The editorial board of Haaretz, Israel’s leading newspaper, was similarly scathing about Israeli government policy, placing responsibility squarely on the shoulders of Netanyahu himself:

The disaster that befell Israel on the holiday of Simchat Torah is the clear responsibility of one person: Benjamin Netanyahu. The prime minister, who has prided himself on his vast political experience and irreplaceable wisdom in security matters, completely failed to identify the dangers he was consciously leading Israel into when establishing a government of annexation and dispossession, when appointing Bezalel Smotrich and Itamar Ben-Gvir to key positions, while embracing a foreign policy that openly ignored the existence and rights of Palestinians.

The situation, then, is this: for years, Israel has been depriving Palestinians of their basic rights and slowly dispossessing them of their land. It has kept Gaza under merciless siege. For a glimpse of what it has felt like in Gaza, read the testimony of Gazan Haneen Shat, who wrote in this magazine in 2021 after an Israeli bombing campaign:

What do we in Gaza have to celebrate today? If you have seen the videos of dead children in the Gazan rubble, then you know human rights were publicly violated with impunity, more than they usually are. Israel’s missiles fell everywhere. All of Gaza is soaked in chaos and blood. For eleven days, rockets fell on families while they slept at night. Civilians are still under the rubble, some alive and some dead, some infants and some pregnant women. Children, who have paid the price of their lives in the blink of an eye, have been torn to shreds without mercy. There is nowhere to hide—for the last eleven days a drone has hovered constantly above my home. Memories have been assassinated. No one can think about anything except the terror that still lurks in the sky. The only thought in Gaza every morning is, “Are we really still alive?” The only thought in Gaza every evening is, “If they want to kill us, why don’t they do it now so that we don’t have to live through this nightmare anymore?”

This terror, of course, is just as real as the terror Hamas unleashed in Israel over the weekend. And so what we have is an occupying power brutalizing an occupied/besieged population, and then a militant wing of that population reacting with terror of its own. That, in turn, is causing the occupying power to unleash hell. The cycle of violence looks like it will never end.

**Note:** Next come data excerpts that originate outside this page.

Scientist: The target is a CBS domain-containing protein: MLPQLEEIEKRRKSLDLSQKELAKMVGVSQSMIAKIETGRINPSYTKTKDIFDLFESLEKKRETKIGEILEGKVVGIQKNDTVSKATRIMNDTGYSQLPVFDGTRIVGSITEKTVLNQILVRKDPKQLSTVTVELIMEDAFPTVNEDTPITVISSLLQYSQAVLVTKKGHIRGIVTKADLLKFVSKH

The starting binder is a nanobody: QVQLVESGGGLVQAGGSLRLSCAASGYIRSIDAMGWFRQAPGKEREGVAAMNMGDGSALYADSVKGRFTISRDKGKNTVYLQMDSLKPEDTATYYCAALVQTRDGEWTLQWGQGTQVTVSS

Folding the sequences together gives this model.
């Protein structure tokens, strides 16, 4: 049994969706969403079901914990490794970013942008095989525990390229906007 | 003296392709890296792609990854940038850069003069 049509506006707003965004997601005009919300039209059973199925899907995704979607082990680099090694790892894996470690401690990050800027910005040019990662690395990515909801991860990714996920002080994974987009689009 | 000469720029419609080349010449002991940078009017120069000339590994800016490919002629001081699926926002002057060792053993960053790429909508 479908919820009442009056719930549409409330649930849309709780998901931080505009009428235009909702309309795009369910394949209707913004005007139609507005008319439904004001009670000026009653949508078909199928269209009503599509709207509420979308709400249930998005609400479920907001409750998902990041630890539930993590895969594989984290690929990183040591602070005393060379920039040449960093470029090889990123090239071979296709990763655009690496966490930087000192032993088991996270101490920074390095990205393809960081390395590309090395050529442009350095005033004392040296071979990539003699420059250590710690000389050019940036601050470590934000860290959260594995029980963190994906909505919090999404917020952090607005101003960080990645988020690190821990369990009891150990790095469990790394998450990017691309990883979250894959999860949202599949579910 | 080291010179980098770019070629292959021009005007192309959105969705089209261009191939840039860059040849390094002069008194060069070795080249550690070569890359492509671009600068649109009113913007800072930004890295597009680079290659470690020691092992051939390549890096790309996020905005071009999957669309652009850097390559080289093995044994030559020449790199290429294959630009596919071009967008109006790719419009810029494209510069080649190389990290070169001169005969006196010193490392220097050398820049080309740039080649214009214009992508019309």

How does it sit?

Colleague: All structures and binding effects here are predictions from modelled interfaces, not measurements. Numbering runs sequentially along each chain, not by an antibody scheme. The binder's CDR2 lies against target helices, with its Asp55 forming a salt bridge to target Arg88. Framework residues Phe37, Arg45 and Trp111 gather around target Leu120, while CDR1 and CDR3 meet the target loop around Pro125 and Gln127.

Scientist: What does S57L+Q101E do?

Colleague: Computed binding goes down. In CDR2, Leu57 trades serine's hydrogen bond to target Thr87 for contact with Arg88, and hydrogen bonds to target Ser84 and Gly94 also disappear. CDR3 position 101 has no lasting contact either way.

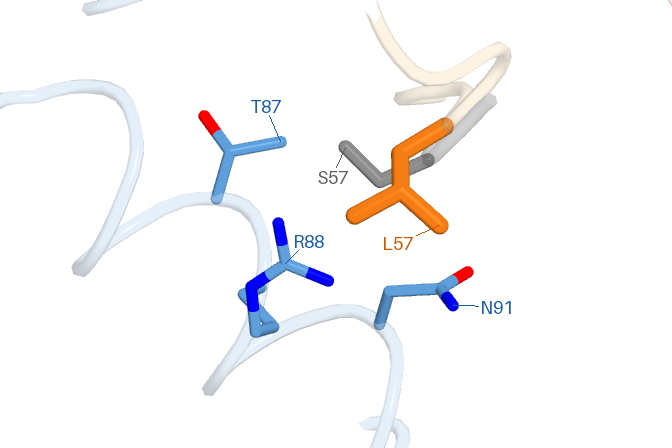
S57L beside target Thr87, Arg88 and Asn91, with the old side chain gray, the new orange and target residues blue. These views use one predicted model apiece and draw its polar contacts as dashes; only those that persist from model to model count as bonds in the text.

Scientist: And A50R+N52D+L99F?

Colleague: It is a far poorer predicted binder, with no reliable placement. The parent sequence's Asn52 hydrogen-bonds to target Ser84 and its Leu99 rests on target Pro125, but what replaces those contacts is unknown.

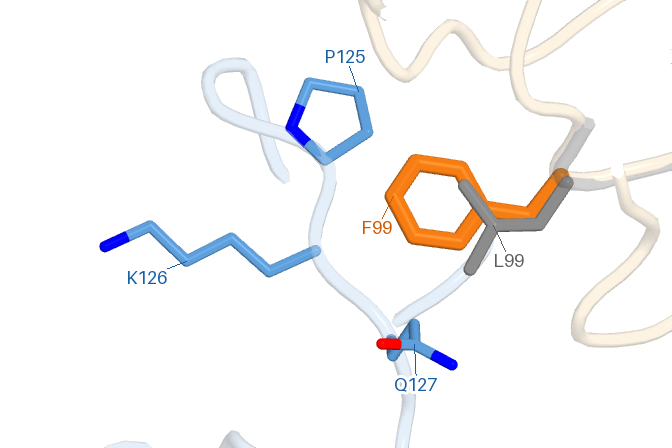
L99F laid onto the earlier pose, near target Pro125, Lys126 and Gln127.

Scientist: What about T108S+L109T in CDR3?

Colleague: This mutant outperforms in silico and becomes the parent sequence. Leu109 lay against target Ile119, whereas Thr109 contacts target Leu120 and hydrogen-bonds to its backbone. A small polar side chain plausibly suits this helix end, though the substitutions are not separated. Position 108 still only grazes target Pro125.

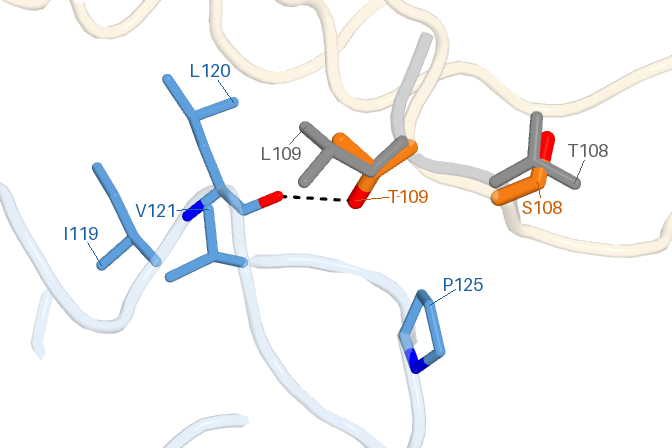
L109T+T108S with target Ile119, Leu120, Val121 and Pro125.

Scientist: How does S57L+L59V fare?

Can it end? Perhaps, but only with a just peace. Israel’s current campaign of violent reprisal will create more victims. Those victims will have families. Those family members will want vengeance of their own. They will seek it. More victims. More rage. More people who see only their own suffering and not the suffering they inflict on others.

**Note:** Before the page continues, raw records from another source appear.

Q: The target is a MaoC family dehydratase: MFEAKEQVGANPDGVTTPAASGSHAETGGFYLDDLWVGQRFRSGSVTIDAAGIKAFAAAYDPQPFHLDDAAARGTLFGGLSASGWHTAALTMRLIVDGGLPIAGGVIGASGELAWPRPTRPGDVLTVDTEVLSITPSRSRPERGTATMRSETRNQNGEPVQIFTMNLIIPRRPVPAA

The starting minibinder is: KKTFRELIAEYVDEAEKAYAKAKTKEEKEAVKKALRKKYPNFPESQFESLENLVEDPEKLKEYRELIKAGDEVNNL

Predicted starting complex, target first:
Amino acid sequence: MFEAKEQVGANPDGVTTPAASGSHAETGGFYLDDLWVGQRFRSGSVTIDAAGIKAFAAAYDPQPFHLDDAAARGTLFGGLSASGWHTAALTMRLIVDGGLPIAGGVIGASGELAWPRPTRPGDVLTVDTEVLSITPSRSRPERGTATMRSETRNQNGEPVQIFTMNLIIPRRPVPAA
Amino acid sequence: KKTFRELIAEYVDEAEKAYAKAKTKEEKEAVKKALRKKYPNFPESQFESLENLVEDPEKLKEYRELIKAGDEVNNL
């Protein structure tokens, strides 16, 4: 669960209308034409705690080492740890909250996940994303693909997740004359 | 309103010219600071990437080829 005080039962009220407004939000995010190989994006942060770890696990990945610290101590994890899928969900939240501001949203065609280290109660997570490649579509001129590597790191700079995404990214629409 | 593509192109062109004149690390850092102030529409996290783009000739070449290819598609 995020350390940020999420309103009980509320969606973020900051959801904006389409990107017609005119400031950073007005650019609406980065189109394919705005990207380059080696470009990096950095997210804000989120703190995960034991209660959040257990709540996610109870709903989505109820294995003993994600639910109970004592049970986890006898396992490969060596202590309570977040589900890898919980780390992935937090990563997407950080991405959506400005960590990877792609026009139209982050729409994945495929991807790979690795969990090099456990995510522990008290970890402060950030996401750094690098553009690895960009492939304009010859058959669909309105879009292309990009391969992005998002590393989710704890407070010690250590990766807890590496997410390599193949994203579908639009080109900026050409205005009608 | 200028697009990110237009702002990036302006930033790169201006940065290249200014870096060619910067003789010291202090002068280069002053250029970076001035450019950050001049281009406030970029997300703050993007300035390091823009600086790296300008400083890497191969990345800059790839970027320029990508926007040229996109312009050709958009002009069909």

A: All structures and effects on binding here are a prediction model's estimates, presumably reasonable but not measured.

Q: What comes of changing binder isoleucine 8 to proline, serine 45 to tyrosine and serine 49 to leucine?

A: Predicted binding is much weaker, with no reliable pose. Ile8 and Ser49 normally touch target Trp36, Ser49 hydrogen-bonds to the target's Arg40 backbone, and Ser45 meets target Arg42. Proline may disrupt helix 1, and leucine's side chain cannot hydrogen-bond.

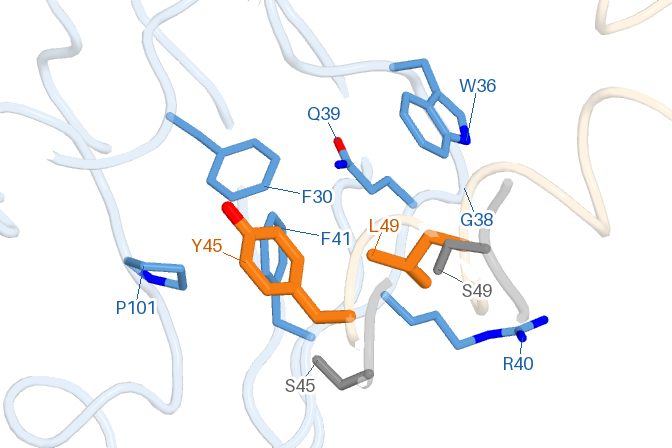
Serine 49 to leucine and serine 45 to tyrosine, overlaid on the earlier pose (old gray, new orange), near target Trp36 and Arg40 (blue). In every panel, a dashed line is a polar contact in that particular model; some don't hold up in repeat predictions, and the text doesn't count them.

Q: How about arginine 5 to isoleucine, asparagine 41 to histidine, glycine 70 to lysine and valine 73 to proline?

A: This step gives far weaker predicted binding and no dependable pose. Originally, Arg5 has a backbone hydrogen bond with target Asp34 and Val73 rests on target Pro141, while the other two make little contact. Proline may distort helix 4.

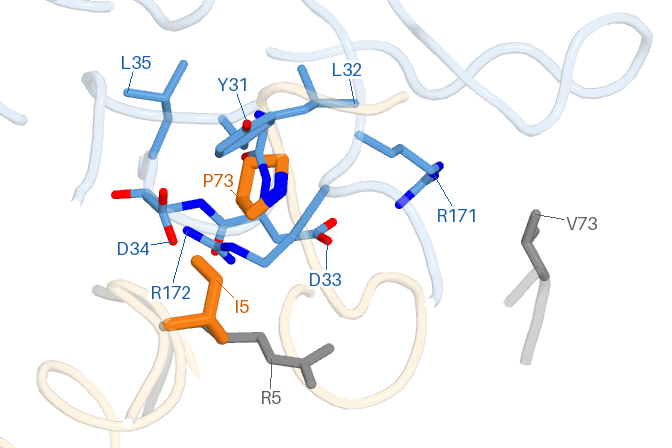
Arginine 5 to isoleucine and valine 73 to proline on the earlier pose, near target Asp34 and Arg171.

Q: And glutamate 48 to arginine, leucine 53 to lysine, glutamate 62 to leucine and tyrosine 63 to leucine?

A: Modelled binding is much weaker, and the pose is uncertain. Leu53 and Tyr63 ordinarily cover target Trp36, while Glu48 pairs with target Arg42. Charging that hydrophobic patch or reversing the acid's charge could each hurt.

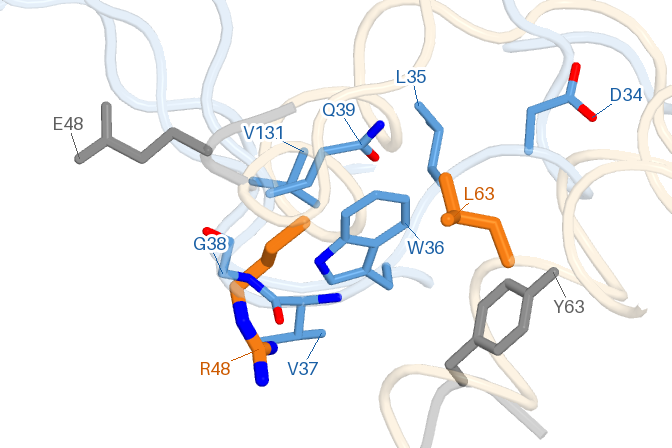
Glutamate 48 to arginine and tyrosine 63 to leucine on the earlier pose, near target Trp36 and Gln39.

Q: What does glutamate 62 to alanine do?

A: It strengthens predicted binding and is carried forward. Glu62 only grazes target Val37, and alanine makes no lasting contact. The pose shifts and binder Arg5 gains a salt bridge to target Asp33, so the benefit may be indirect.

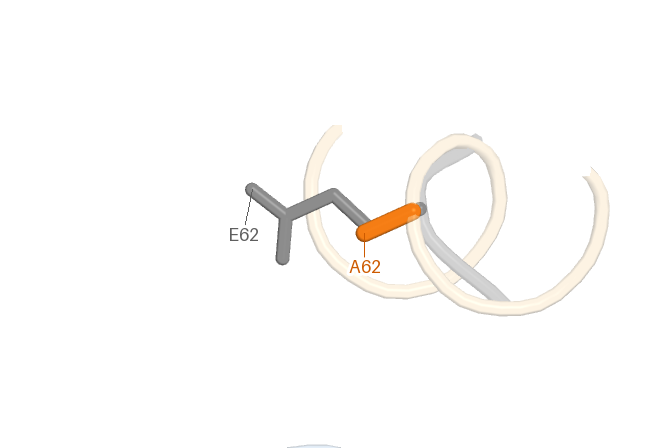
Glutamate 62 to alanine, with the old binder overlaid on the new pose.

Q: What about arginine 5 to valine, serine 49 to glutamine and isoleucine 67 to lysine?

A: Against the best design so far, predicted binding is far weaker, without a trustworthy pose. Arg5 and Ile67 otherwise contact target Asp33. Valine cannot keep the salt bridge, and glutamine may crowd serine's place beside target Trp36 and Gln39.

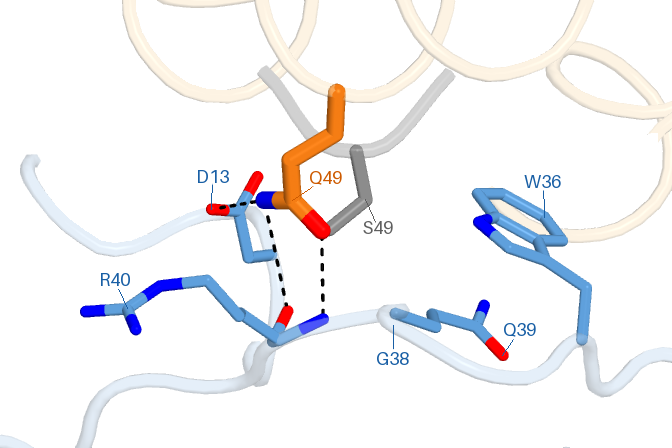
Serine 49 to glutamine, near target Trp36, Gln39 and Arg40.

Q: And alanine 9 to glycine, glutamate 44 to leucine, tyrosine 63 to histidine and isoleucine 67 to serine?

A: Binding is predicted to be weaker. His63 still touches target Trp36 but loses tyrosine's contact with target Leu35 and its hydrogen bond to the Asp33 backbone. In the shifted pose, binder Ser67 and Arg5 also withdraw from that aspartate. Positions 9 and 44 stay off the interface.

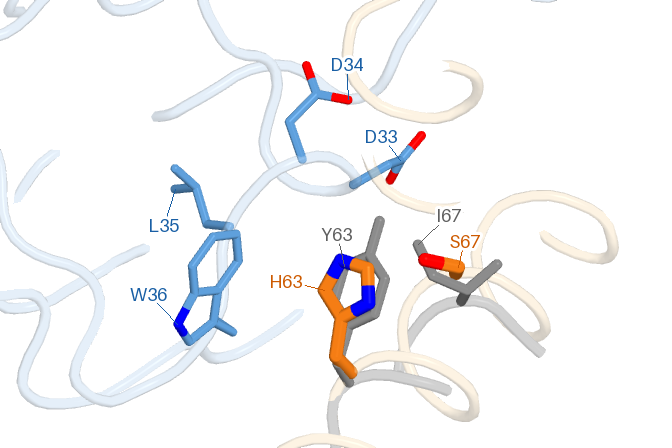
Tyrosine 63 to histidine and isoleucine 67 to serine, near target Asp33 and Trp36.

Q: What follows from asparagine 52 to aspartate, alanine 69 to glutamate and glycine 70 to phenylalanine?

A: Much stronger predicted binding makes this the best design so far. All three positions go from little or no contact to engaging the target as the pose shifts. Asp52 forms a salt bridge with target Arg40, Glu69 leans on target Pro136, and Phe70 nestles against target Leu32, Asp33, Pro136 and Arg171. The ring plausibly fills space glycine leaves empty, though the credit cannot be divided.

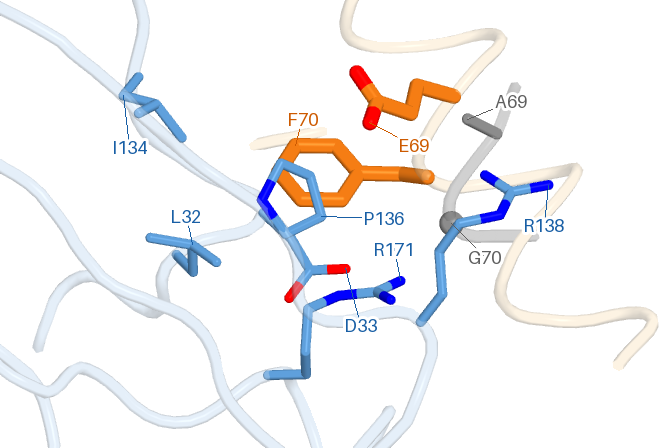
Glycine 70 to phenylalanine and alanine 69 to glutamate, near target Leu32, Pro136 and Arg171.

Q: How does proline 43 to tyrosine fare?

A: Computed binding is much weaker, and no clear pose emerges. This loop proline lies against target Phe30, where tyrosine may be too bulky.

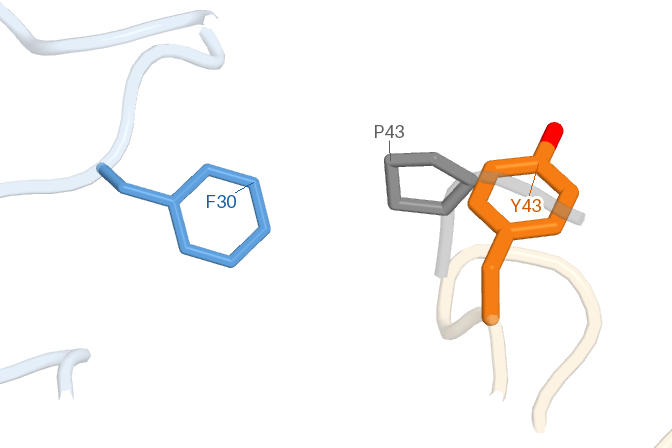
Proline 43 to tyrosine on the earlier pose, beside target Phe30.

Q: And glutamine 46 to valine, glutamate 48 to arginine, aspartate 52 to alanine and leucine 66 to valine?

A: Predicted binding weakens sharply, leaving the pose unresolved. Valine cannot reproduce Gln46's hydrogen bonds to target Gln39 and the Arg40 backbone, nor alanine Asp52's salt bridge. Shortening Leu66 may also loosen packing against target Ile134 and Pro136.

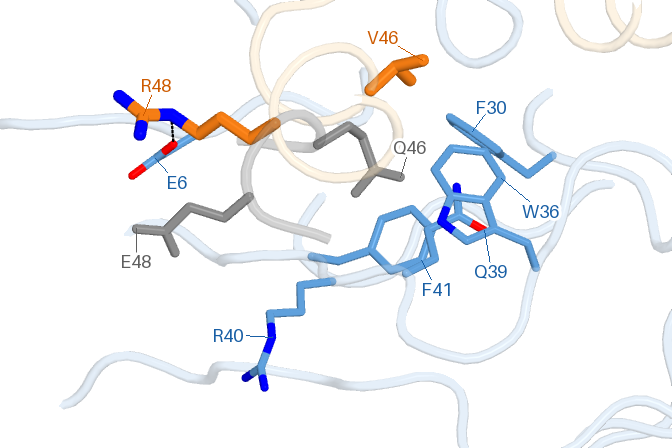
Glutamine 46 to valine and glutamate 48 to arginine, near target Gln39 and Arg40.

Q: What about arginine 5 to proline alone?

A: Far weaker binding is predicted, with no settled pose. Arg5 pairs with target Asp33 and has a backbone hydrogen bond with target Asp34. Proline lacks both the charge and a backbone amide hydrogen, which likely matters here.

The responsibility of the international community is clear: we have to push for a final negotiated end to the conflict, through the end of Israel’s apartheid and the granting of full rights of self-determination to Palestine. Ultimately, as Chomsky and Cassif point out, the subjugation of Palestine is not in the interests of ordinary Israelis, who themselves deserve to live in peace. It guarantees Israel’s perpetual insecurity. So long as there are Palestinians, there will be resistance, some of which will be violent, and it will become more violent when other avenues for expressing dissent are closed off. To predict what will happen is in no way to justify it, and while we can and should condemn Hamas’ counterproductive and hideous atrocities, we need to understand why they occurred and how to prevent more from happening in the future. One way, favored by some, is to simply “destroy everything”—there is peace, by definition, if everyone is dead. But if we care about trying to avert the worst disaster, then we have to think rationally and carefully about what is actually likely to end the conflict. Eliminating the source of Palestinian grievances by granting them their basic rights under international law is the best way to minimize the likelihood of future violence. The job of the U.S. is not to “support Israel” by aiding Israel’s vengeance, but by facilitating a just settlement. That involves pressuring Israel to end the occupation that serves as Hamas’ greatest recruitment tool.